- [WHAT IS NEEDED]:
The answer should consist of every line in the material below that has the word "Amino".

- [RAW DATA]:
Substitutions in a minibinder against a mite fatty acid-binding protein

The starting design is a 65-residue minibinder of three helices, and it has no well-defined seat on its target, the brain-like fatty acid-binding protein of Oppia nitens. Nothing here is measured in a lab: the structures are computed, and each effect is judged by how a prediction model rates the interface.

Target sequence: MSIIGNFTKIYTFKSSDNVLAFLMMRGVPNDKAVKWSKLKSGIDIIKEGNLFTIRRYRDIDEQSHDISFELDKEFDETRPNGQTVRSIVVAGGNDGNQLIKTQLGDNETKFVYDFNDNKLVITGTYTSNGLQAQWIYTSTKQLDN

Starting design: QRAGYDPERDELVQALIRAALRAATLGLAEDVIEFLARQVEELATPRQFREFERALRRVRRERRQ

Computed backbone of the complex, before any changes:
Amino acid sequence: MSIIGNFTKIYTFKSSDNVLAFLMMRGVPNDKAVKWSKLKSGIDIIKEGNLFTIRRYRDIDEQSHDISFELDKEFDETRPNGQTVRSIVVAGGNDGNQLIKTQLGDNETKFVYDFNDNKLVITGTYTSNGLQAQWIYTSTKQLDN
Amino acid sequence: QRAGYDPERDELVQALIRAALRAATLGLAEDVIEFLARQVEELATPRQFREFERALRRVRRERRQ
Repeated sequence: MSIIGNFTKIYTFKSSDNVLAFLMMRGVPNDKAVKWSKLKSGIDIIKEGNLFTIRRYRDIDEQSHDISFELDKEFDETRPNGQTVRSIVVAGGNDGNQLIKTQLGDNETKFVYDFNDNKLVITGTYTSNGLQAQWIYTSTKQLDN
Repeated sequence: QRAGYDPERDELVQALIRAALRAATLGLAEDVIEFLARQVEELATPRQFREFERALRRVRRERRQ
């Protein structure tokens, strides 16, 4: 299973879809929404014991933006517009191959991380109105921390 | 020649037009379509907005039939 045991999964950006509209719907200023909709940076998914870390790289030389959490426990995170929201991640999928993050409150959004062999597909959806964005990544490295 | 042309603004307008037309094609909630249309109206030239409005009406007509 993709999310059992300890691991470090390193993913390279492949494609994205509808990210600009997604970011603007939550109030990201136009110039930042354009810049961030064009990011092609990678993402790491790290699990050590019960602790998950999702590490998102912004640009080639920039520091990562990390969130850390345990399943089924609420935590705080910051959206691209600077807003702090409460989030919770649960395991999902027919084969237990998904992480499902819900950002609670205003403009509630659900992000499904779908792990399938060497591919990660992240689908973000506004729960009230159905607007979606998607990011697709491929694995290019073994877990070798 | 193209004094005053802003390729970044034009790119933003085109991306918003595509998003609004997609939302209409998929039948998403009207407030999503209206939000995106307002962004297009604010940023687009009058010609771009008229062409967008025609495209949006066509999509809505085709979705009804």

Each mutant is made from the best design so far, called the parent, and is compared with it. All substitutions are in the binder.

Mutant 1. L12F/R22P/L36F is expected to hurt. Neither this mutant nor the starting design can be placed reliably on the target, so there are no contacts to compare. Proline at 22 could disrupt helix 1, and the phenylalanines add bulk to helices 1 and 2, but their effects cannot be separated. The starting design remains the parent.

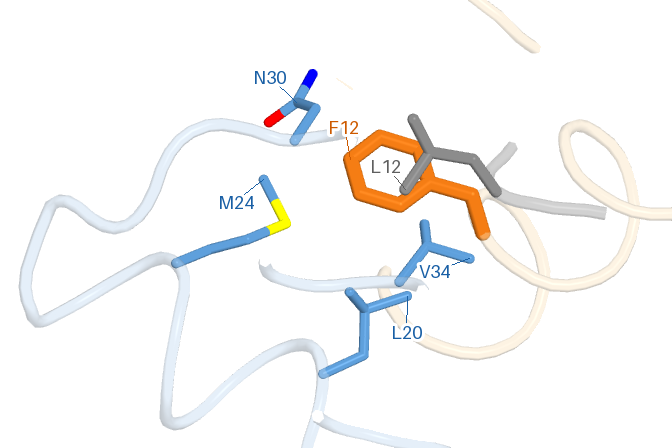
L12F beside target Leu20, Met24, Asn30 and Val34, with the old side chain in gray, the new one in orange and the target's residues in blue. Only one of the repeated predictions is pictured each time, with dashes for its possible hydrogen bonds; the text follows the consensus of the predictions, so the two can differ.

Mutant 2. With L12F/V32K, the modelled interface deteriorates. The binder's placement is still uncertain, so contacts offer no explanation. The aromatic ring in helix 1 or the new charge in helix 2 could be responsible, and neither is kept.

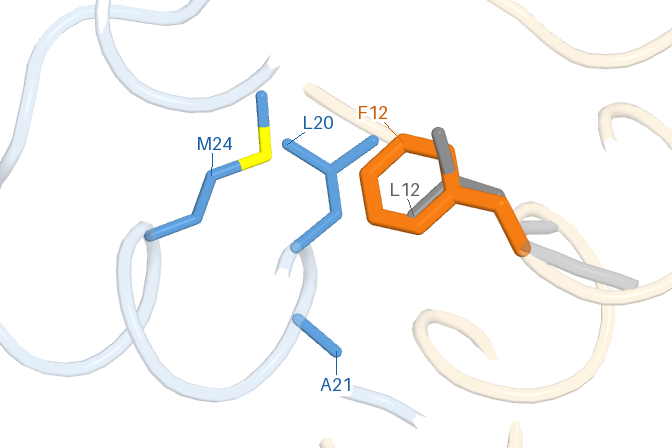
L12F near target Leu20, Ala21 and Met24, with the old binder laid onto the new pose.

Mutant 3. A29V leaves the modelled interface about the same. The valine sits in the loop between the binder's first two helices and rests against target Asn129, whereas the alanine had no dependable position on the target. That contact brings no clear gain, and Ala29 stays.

- [OUTPUT]:
Amino acid sequence: MSIIGNFTKIYTFKSSDNVLAFLMMRGVPNDKAVKWSKLKSGIDIIKEGNLFTIRRYRDIDEQSHDISFELDKEFDETRPNGQTVRSIVVAGGNDGNQLIKTQLGDNETKFVYDFNDNKLVITGTYTSNGLQAQWIYTSTKQLDN
Amino acid sequence: QRAGYDPERDELVQALIRAALRAATLGLAEDVIEFLARQVEELATPRQFREFERALRRVRRERRQ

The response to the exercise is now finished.